▸ **Problem to solve**
Print the records below word for word, but leave out the pictures.

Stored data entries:
*** Begin section ***
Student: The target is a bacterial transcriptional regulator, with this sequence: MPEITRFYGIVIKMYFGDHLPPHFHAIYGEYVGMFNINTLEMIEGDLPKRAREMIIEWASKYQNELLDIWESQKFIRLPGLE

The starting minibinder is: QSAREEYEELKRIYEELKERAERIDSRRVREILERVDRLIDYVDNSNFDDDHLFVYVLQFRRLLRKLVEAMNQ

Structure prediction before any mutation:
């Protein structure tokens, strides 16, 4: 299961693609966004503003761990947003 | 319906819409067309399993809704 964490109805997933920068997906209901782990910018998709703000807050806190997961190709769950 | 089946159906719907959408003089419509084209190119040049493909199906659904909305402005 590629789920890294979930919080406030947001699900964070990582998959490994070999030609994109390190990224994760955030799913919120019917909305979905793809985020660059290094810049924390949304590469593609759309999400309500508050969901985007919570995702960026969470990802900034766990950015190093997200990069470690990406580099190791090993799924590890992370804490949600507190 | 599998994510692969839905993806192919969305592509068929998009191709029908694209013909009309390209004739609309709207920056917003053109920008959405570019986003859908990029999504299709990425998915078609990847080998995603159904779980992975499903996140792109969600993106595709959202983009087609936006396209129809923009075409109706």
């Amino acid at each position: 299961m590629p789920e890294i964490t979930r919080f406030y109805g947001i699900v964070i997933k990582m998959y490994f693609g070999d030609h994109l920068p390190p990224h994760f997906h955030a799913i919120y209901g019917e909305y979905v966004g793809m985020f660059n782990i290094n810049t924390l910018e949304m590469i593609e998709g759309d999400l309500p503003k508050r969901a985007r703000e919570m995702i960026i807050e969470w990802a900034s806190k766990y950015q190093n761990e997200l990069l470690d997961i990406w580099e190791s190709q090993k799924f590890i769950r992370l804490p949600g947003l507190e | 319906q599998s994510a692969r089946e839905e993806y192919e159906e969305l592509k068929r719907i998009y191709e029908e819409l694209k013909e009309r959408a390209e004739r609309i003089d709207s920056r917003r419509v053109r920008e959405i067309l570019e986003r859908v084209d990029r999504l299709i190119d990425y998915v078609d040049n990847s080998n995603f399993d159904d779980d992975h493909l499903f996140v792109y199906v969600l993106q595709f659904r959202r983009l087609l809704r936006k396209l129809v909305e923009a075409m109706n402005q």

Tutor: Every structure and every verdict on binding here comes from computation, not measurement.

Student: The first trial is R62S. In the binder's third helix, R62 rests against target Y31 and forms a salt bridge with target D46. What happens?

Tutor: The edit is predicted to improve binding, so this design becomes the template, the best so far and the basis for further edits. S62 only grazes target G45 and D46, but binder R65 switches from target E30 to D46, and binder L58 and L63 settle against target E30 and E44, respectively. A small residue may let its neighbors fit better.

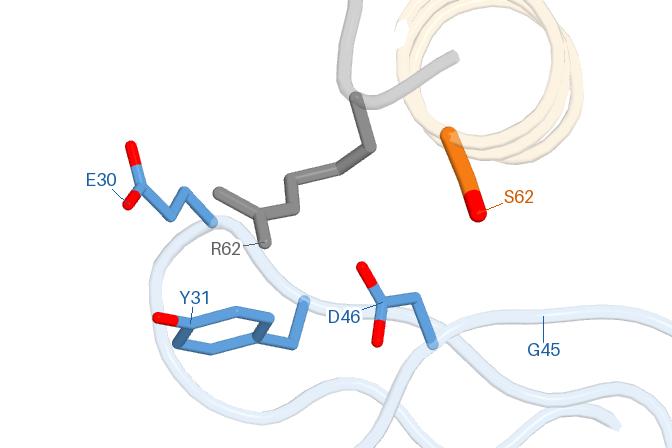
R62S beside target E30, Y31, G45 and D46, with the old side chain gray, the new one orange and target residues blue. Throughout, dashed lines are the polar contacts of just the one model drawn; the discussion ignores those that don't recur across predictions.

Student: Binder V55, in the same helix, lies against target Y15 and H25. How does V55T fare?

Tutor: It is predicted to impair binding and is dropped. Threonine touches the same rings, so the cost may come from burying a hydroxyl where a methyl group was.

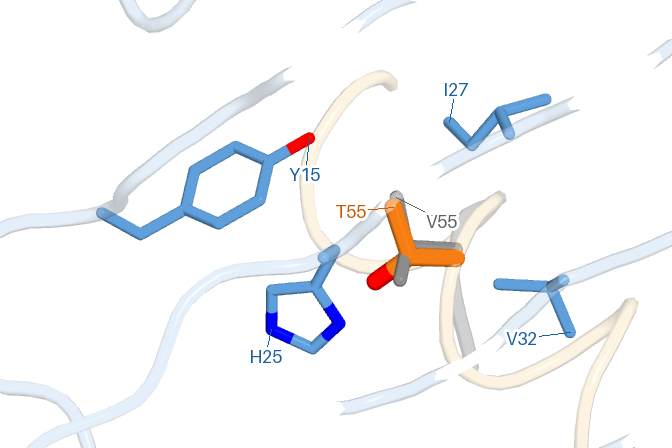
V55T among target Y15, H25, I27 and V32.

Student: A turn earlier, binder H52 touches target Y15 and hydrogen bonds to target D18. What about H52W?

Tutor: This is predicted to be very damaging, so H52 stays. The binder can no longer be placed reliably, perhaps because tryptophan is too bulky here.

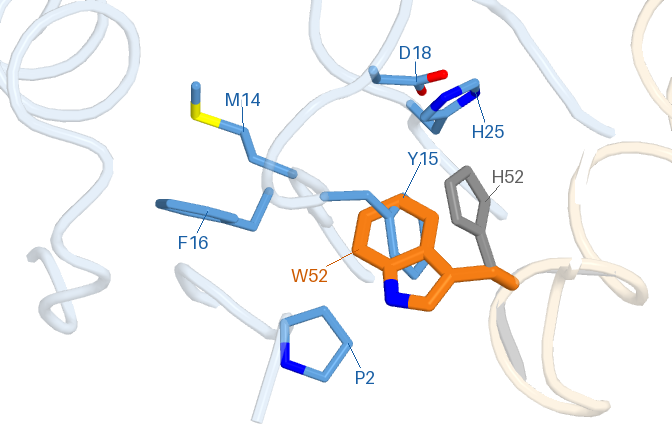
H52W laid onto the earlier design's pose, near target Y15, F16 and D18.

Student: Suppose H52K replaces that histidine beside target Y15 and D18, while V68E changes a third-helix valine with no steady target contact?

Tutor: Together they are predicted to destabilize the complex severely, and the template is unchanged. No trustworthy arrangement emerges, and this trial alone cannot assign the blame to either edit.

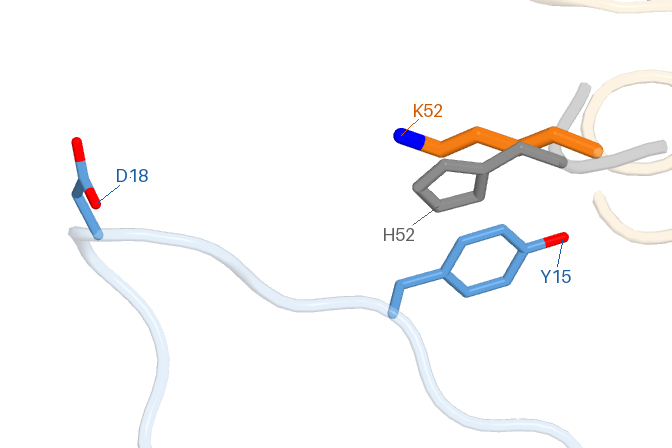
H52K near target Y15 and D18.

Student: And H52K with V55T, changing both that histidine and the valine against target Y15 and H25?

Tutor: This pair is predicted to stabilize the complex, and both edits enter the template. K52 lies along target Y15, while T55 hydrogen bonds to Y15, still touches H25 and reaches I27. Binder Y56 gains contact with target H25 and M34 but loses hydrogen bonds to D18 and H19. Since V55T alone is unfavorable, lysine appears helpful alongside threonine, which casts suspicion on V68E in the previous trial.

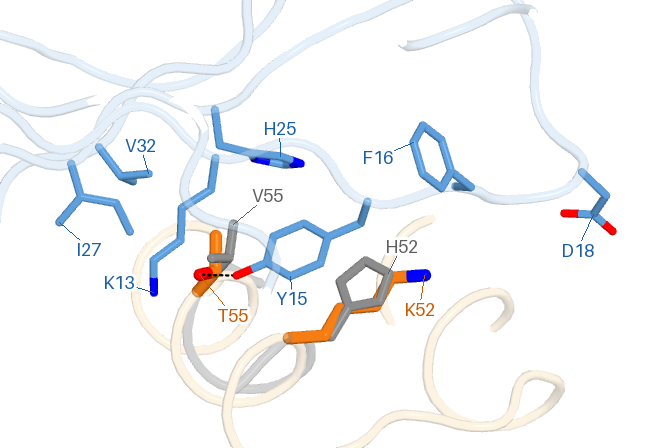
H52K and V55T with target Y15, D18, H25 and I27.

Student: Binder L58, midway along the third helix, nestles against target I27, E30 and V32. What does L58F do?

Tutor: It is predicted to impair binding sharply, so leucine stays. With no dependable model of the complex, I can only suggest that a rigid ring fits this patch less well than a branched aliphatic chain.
*** End section ***
▸ **Output for this task**
Student: The target is a bacterial transcriptional regulator, with this sequence: MPEITRFYGIVIKMYFGDHLPPHFHAIYGEYVGMFNINTLEMIEGDLPKRAREMIIEWASKYQNELLDIWESQKFIRLPGLE

The starting minibinder is: QSAREEYEELKRIYEELKERAERIDSRRVREILERVDRLIDYVDNSNFDDDHLFVYVLQFRRLLRKLVEAMNQ

Structure prediction before any mutation:
């Protein structure tokens, strides 16, 4: 299961693609966004503003761990947003 | 319906819409067309399993809704 964490109805997933920068997906209901782990910018998709703000807050806190997961190709769950 | 089946159906719907959408003089419509084209190119040049493909199906659904909305402005 590629789920890294979930919080406030947001699900964070990582998959490994070999030609994109390190990224994760955030799913919120019917909305979905793809985020660059290094810049924390949304590469593609759309999400309500508050969901985007919570995702960026969470990802900034766990950015190093997200990069470690990406580099190791090993799924590890992370804490949600507190 | 599998994510692969839905993806192919969305592509068929998009191709029908694209013909009309390209004739609309709207920056917003053109920008959405570019986003859908990029999504299709990425998915078609990847080998995603159904779980992975499903996140792109969600993106595709959202983009087609936006396209129809923009075409109706």
């Amino acid at each position: 299961m590629p789920e890294i964490t979930r919080f406030y109805g947001i699900v964070i997933k990582m998959y490994f693609g070999d030609h994109l920068p390190p990224h994760f997906h955030a799913i919120y209901g019917e909305y979905v966004g793809m985020f660059n782990i290094n810049t924390l910018e949304m590469i593609e998709g759309d999400l309500p503003k508050r969901a985007r703000e919570m995702i960026i807050e969470w990802a900034s806190k766990y950015q190093n761990e997200l990069l470690d997961i990406w580099e190791s190709q090993k799924f590890i769950r992370l804490p949600g947003l507190e | 319906q599998s994510a692969r089946e839905e993806y192919e159906e969305l592509k068929r719907i998009y191709e029908e819409l694209k013909e009309r959408a390209e004739r609309i003089d709207s920056r917003r419509v053109r920008e959405i067309l570019e986003r859908v084209d990029r999504l299709i190119d990425y998915v078609d040049n990847s080998n995603f399993d159904d779980d992975h493909l499903f996140v792109y199906v969600l993106q595709f659904r959202r983009l087609l809704r936006k396209l129809v909305e923009a075409m109706n402005q």

Tutor: Every structure and every verdict on binding here comes from computation, not measurement.

Student: The first trial is R62S. In the binder's third helix, R62 rests against target Y31 and forms a salt bridge with target D46. What happens?

Tutor: The edit is predicted to improve binding, so this design becomes the template, the best so far and the basis for further edits. S62 only grazes target G45 and D46, but binder R65 switches from target E30 to D46, and binder L58 and L63 settle against target E30 and E44, respectively. A small residue may let its neighbors fit better.

R62S beside target E30, Y31, G45 and D46, with the old side chain gray, the new one orange and target residues blue. Throughout, dashed lines are the polar contacts of just the one model drawn; the discussion ignores those that don't recur across predictions.

Student: Binder V55, in the same helix, lies against target Y15 and H25. How does V55T fare?

Tutor: It is predicted to impair binding and is dropped. Threonine touches the same rings, so the cost may come from burying a hydroxyl where a methyl group was.

V55T among target Y15, H25, I27 and V32.

Student: A turn earlier, binder H52 touches target Y15 and hydrogen bonds to target D18. What about H52W?

Tutor: This is predicted to be very damaging, so H52 stays. The binder can no longer be placed reliably, perhaps because tryptophan is too bulky here.

H52W laid onto the earlier design's pose, near target Y15, F16 and D18.

Student: Suppose H52K replaces that histidine beside target Y15 and D18, while V68E changes a third-helix valine with no steady target contact?

Tutor: Together they are predicted to destabilize the complex severely, and the template is unchanged. No trustworthy arrangement emerges, and this trial alone cannot assign the blame to either edit.

H52K near target Y15 and D18.

Student: And H52K with V55T, changing both that histidine and the valine against target Y15 and H25?

Tutor: This pair is predicted to stabilize the complex, and both edits enter the template. K52 lies along target Y15, while T55 hydrogen bonds to Y15, still touches H25 and reaches I27. Binder Y56 gains contact with target H25 and M34 but loses hydrogen bonds to D18 and H19. Since V55T alone is unfavorable, lysine appears helpful alongside threonine, which casts suspicion on V68E in the previous trial.

H52K and V55T with target Y15, D18, H25 and I27.

Student: Binder L58, midway along the third helix, nestles against target I27, E30 and V32. What does L58F do?

Tutor: It is predicted to impair binding sharply, so leucine stays. With no dependable model of the complex, I can only suggest that a rigid ring fits this patch less well than a branched aliphatic chain.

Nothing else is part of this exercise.